[YOUR OBJECTIVE]
In the records that come next, find every line with "Colleague". Return those lines.

|---|

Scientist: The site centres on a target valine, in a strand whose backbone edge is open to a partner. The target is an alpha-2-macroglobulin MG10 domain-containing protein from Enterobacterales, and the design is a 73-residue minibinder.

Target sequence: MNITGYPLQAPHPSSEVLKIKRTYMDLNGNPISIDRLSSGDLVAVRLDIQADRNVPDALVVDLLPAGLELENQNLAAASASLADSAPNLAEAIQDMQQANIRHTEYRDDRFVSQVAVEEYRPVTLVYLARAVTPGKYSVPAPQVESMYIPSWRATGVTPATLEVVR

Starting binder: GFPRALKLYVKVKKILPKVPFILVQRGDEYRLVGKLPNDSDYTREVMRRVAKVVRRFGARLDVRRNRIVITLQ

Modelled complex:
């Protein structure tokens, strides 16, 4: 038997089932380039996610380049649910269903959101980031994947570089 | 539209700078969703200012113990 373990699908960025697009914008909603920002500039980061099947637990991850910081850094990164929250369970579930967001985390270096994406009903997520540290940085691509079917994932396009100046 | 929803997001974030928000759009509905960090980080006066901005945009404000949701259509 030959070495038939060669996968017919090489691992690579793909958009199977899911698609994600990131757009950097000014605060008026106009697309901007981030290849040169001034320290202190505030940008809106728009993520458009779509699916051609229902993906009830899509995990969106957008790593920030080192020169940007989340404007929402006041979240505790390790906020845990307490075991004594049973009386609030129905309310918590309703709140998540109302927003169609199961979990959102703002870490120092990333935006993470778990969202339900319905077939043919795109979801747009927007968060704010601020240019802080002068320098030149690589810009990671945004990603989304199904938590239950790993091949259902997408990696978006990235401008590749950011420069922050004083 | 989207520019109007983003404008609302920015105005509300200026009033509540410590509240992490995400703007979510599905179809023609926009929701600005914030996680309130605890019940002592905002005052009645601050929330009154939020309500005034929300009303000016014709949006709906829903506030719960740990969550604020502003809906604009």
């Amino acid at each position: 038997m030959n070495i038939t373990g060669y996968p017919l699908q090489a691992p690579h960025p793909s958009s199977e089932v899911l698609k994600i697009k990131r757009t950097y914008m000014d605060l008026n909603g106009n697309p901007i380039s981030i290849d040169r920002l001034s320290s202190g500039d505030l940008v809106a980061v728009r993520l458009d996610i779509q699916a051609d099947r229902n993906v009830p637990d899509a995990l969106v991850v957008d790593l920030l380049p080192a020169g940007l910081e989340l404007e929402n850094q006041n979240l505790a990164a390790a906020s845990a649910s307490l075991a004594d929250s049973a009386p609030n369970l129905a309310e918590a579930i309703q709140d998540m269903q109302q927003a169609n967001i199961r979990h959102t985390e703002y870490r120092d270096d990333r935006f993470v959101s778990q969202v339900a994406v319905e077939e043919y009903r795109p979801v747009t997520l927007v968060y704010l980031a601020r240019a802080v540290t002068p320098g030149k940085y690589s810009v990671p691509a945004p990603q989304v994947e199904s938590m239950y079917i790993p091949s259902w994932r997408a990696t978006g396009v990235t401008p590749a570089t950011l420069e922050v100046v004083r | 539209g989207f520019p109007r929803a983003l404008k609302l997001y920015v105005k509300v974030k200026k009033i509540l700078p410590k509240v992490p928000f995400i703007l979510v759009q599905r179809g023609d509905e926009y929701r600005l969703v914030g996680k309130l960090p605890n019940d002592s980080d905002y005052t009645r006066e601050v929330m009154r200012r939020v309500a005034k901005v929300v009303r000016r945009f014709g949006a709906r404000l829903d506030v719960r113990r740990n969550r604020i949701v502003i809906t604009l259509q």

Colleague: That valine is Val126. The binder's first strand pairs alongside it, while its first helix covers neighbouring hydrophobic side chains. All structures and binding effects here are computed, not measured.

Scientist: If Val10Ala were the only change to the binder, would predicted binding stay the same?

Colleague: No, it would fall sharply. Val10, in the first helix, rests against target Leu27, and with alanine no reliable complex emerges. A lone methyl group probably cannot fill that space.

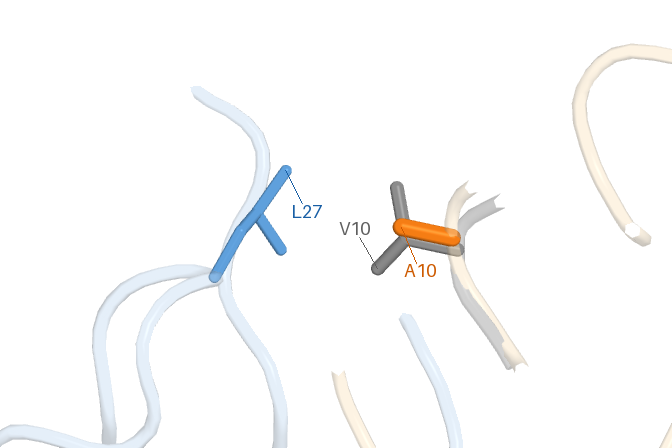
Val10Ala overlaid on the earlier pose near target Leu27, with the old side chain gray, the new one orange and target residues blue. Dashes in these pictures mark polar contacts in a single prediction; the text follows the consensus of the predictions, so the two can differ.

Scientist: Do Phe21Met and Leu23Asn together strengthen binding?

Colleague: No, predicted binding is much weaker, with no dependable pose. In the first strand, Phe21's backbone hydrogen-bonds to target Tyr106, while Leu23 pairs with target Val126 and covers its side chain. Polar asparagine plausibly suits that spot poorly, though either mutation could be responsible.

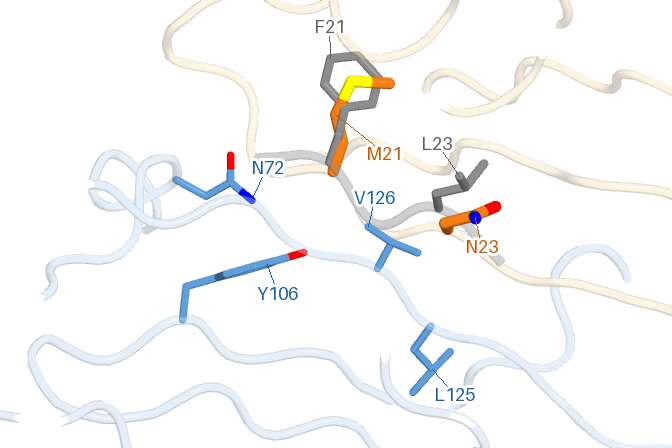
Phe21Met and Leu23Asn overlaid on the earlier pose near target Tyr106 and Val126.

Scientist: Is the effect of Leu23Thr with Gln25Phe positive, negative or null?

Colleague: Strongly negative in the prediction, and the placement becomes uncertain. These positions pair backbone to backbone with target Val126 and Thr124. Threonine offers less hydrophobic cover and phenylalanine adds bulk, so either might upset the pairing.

|---|

[EXPECTED ANSWER]
Colleague: That valine is Val126. The binder's first strand pairs alongside it, while its first helix covers neighbouring hydrophobic side chains. All structures and binding effects here are computed, not measured.
Colleague: No, it would fall sharply. Val10, in the first helix, rests against target Leu27, and with alanine no reliable complex emerges. A lone methyl group probably cannot fill that space.
Colleague: No, predicted binding is much weaker, with no dependable pose. In the first strand, Phe21's backbone hydrogen-bonds to target Tyr106, while Leu23 pairs with target Val126 and covers its side chain. Polar asparagine plausibly suits that spot poorly, though either mutation could be responsible.
Colleague: Strongly negative in the prediction, and the placement becomes uncertain. These positions pair backbone to backbone with target Val126 and Thr124. Threonine offers less hydrophobic cover and phenylalanine adds bulk, so either might upset the pairing.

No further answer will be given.